RNA-seq Comparison Tool is a small collection of scripts that a user with limited experience with a terminal/command line environment could use to easily compare RNA-seq data from several tissues or conditions. These scripts are meant to be downloaded, edited and forked, and users are welcome to pull a subset or all of them. The workflow is shown below, but a user would be best served by following the short tutorial.
Step 0 Collect and parse metadata and SRP/ERP number. Use SRAdb or fetch9606+ to go through metadata and find which studies are of interest.
Step 1 Enter tissue and SRP/ERP number. fetchAndRun+ (bash) performs this.
Step 2 Assemble data. This is returned by fetchAndRun+ if transcript data are desired. If gene-wise data are desired GetTargetID+ (bash) or collapseGene+ (Python) collapse transcript-specific counts onto their respective genes. collapseGene+ offers a way to examine the data interactively in Python.
Step 3 Analyses can be run in R or with the RFCA+ package.
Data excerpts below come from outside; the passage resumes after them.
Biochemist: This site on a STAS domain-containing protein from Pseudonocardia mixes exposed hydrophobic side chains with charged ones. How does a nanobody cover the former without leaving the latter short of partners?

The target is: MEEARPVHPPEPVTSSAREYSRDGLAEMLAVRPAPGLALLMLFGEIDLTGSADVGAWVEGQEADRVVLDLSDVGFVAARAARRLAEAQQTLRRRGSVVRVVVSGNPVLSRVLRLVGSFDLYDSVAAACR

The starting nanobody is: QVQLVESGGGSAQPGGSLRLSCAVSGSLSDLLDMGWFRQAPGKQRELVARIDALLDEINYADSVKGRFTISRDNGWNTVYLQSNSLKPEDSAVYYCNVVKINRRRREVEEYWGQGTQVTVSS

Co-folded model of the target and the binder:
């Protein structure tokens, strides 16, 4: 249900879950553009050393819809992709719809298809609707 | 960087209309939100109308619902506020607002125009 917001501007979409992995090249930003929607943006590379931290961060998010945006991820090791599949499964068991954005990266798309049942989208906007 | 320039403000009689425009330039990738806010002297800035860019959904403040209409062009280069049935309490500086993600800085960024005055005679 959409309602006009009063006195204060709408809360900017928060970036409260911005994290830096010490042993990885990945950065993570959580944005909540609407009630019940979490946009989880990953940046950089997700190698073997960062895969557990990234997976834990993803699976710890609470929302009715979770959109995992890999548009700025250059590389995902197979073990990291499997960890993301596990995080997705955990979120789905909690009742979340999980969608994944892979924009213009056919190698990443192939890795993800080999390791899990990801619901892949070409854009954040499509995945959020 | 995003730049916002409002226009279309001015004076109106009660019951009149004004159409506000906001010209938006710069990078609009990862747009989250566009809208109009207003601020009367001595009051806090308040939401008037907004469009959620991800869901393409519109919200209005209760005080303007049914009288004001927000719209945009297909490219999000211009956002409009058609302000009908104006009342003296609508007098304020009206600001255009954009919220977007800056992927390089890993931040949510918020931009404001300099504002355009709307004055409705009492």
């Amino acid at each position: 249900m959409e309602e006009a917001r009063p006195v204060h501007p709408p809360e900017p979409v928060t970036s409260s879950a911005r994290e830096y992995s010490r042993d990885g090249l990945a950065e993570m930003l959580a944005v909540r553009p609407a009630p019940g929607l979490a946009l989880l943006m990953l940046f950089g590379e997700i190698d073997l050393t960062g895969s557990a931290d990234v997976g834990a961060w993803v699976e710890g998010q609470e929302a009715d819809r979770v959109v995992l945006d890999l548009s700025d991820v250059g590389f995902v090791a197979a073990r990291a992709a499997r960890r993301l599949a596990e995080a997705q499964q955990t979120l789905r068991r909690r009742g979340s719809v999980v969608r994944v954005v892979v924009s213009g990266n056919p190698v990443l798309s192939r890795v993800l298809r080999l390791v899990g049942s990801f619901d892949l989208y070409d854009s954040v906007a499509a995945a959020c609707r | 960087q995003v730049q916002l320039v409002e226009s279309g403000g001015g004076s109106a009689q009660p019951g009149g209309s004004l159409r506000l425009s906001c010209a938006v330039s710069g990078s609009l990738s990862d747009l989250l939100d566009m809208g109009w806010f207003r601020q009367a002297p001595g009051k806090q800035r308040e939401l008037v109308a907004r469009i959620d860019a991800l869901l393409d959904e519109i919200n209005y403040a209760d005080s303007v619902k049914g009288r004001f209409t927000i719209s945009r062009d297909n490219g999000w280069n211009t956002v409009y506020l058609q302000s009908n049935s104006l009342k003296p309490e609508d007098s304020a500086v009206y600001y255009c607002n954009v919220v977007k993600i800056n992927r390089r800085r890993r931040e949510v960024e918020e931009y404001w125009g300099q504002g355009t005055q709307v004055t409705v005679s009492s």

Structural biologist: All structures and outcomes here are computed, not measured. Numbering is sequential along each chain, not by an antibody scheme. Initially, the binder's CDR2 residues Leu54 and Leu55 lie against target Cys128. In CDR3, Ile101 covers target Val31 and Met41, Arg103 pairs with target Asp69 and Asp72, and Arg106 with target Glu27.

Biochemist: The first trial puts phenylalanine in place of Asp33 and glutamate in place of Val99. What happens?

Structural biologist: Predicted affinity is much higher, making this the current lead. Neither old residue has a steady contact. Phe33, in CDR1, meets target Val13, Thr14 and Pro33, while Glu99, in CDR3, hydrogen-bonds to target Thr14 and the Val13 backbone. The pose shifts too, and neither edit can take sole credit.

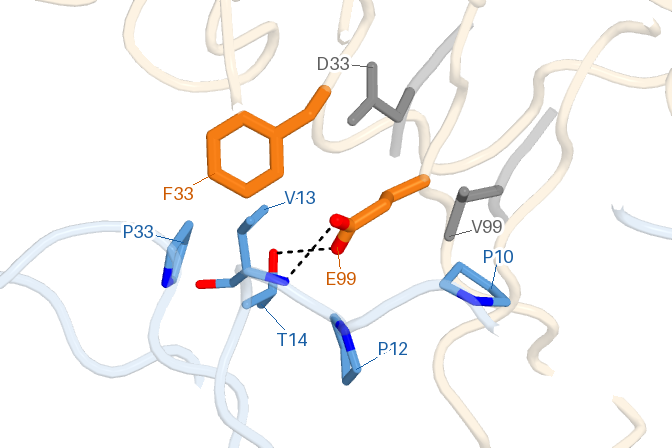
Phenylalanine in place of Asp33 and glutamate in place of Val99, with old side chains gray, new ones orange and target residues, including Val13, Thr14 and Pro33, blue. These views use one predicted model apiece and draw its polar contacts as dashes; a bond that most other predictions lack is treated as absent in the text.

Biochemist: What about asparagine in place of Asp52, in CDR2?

In R, bionconductoR packages edgeR and DESeq2 provide powerful statistical tools in cases where adequate sample sizes have been attained.
Typical linux (i.e.: ubuntu, KDE) should have most of the software necessary to run these scripts. Your system should have bash, Perl, Python (>= 2.7), and R installed (analysis only).
R packages: DESeq2, edgeR, SRAdb (and all of their respective dependencies).